Top of MATERIAL PROVIDED

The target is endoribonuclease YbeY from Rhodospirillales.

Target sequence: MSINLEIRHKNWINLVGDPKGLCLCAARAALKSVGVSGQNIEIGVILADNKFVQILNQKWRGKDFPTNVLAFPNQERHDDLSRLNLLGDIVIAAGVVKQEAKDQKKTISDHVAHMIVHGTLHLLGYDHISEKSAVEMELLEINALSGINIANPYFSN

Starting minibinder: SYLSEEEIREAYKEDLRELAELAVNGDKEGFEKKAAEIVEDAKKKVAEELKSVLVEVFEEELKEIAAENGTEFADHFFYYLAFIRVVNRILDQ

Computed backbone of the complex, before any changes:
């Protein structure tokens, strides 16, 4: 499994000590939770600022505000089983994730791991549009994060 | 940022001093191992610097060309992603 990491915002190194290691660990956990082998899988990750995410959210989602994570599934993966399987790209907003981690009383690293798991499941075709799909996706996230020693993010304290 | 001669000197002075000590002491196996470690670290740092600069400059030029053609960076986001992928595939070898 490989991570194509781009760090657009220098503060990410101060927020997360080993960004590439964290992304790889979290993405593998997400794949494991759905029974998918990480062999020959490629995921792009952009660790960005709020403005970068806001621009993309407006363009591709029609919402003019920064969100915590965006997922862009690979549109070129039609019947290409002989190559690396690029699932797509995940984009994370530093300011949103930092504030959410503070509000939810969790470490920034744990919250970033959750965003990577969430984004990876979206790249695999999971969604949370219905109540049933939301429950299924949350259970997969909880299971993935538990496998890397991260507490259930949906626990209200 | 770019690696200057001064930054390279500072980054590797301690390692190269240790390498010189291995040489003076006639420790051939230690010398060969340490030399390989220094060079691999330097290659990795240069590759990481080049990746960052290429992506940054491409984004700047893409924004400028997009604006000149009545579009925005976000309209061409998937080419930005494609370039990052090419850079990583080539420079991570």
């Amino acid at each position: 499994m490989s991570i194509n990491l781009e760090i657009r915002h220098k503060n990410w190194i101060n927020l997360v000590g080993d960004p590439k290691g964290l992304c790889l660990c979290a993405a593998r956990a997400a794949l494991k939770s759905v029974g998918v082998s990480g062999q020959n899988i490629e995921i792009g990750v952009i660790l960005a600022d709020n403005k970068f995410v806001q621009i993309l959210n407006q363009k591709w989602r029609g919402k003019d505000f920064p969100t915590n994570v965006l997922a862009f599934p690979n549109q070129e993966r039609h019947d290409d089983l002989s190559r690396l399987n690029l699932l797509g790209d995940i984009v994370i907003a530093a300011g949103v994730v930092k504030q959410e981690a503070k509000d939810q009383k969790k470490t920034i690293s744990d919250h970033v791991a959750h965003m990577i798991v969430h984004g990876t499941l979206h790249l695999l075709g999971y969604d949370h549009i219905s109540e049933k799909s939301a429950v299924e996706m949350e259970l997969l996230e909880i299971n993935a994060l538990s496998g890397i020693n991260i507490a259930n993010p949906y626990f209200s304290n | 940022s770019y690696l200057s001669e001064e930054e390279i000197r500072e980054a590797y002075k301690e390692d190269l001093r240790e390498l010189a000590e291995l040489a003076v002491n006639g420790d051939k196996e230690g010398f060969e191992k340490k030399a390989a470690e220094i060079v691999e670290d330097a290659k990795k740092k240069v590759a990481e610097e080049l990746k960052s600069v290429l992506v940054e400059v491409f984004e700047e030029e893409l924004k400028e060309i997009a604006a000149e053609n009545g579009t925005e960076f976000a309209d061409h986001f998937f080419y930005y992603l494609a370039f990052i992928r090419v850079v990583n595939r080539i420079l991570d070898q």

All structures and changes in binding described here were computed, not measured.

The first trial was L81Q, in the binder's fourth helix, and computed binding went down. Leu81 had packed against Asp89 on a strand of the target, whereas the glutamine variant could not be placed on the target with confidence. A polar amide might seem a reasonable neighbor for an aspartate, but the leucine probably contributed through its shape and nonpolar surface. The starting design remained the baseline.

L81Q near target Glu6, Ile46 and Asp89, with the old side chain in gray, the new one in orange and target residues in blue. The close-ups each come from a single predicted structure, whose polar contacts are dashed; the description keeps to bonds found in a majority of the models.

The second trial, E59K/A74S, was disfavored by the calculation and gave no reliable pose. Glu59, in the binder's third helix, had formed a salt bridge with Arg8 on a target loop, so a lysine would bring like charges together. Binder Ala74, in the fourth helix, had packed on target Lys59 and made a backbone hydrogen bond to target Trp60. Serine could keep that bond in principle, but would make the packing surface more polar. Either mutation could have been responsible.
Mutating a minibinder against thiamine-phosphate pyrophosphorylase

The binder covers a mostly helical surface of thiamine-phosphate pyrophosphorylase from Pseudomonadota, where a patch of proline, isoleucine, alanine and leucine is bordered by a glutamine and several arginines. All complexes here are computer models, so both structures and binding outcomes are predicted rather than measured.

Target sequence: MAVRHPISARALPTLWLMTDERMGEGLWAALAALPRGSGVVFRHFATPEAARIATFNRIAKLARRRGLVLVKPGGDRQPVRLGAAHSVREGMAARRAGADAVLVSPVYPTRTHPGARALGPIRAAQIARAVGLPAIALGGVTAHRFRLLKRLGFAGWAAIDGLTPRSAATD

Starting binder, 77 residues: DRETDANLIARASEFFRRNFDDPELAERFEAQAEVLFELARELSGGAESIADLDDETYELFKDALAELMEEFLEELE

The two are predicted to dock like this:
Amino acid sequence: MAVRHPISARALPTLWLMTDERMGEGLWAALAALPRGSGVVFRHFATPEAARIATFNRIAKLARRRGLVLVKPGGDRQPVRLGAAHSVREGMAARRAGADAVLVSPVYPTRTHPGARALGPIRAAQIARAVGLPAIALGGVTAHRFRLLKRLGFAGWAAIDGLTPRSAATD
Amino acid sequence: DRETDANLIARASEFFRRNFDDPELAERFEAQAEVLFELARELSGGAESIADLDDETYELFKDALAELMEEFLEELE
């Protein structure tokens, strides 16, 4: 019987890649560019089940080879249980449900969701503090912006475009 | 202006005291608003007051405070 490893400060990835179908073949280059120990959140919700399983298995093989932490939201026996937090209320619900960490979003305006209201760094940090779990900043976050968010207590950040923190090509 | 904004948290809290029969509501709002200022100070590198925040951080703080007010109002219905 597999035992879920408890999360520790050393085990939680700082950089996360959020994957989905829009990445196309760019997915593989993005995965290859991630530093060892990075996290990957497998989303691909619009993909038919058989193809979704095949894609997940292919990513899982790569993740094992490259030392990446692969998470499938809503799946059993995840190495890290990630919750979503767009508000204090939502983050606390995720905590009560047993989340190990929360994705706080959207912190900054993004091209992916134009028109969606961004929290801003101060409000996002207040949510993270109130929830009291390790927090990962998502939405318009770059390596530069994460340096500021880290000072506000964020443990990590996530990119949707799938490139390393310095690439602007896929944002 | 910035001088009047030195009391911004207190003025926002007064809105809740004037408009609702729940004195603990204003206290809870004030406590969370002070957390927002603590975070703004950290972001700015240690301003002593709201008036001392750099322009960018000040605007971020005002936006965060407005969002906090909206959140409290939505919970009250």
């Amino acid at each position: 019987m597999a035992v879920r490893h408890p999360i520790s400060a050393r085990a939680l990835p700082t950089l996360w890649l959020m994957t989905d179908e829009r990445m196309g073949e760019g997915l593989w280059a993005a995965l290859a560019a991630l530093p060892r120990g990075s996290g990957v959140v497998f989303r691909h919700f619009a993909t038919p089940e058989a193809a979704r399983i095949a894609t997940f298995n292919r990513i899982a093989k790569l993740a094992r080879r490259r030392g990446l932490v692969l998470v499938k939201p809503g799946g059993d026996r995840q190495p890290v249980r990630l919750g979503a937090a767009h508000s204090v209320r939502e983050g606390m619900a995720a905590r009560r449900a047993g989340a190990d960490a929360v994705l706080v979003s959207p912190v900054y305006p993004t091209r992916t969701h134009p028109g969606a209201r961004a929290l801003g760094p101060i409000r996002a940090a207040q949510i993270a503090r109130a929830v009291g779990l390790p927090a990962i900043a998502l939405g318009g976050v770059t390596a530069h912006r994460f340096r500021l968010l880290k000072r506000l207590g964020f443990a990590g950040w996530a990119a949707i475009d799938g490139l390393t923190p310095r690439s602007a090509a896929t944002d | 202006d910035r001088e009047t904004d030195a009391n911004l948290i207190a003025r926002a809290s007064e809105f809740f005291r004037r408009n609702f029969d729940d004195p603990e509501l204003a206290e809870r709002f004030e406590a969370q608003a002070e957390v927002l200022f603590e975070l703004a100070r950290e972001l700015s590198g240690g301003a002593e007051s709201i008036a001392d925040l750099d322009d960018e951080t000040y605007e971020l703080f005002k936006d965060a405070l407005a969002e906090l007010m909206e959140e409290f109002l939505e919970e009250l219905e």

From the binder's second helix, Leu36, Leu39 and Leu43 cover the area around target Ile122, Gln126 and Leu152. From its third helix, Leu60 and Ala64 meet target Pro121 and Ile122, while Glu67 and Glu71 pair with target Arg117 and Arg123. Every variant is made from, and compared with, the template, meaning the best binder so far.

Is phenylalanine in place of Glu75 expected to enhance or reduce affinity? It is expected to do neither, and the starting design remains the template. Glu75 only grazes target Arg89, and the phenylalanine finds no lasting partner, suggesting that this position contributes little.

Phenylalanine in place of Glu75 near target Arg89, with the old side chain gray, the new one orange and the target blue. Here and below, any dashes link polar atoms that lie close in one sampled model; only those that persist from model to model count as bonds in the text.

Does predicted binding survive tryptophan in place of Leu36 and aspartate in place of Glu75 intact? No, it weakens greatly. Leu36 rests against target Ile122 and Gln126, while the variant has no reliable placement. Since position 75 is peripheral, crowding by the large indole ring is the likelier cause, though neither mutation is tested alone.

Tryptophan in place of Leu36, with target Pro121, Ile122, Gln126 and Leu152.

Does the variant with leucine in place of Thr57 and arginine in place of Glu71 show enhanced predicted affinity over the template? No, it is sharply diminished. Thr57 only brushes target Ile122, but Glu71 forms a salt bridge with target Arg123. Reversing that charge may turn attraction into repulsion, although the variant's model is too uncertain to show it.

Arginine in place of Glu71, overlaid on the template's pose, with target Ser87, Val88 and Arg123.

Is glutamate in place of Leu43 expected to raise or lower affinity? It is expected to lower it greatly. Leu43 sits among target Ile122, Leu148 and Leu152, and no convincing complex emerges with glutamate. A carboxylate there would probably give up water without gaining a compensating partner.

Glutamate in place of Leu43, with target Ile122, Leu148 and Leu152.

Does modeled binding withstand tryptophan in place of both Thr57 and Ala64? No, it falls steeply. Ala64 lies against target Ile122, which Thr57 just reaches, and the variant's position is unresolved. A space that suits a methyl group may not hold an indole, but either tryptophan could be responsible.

Bottom of MATERIAL PROVIDED

Looking at the records above, how many lines have the word "backbone" in them? State the number only.

2